## YOUR GOAL
Check each line of the entries. Copy the ones that contain the string "Variant".

## MATERIAL FOR THIS TASK
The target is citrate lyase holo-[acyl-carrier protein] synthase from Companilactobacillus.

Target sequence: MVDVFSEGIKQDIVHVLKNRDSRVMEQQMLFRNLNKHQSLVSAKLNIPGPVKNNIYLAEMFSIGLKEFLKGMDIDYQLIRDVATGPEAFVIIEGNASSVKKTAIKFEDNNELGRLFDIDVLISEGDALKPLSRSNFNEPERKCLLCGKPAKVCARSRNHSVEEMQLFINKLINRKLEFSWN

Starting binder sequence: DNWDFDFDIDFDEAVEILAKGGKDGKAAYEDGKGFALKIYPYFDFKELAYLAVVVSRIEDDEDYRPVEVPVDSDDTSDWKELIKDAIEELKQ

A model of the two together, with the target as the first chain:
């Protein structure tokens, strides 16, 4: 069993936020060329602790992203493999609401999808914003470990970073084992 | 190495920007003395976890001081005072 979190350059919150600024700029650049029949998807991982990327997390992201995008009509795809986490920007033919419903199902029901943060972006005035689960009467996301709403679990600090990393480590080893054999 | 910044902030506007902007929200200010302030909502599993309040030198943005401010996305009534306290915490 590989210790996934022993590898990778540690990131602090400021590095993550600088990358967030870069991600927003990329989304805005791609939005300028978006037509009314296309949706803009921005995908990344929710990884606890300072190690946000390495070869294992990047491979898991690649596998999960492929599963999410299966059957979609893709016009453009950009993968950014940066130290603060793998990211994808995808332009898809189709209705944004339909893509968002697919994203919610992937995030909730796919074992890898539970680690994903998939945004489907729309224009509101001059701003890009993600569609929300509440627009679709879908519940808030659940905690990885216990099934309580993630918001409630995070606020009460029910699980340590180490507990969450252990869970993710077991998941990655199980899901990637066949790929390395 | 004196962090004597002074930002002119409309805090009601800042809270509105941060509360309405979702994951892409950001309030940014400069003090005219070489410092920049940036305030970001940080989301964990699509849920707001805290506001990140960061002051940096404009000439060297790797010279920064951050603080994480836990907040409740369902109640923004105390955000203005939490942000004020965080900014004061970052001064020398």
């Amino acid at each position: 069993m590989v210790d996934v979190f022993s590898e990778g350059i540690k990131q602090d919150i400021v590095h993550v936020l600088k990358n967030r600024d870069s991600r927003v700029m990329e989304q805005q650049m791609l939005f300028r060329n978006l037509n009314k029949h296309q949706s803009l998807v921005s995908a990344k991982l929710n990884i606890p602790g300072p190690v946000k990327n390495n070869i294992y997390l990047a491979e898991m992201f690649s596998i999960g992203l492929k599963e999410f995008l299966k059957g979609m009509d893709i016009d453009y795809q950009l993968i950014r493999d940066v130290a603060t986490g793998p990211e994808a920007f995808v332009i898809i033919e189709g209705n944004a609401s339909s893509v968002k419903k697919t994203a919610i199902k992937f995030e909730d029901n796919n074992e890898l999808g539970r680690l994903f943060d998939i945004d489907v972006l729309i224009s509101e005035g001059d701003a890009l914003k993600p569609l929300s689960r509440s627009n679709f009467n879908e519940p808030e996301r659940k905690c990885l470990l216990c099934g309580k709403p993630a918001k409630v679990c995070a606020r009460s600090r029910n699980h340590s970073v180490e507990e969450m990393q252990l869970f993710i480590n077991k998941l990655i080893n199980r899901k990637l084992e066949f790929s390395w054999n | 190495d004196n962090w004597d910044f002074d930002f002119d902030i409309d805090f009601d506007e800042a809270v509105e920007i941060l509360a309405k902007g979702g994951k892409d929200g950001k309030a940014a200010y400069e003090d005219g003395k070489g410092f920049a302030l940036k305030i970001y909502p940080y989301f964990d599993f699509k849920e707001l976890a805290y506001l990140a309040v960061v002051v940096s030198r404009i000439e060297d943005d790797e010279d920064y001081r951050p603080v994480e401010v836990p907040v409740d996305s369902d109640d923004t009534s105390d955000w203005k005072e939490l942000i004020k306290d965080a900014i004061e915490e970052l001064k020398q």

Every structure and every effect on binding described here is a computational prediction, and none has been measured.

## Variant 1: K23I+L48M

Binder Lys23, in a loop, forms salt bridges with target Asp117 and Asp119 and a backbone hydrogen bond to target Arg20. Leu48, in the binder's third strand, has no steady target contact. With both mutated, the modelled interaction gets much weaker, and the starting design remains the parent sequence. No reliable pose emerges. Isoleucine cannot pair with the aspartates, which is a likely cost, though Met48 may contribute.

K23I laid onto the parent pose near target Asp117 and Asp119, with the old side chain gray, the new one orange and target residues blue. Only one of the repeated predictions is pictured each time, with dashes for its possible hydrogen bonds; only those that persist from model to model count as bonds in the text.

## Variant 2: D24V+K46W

## ANSWER BOX
## Variant 1: K23I+L48M
## Variant 2: D24V+K46W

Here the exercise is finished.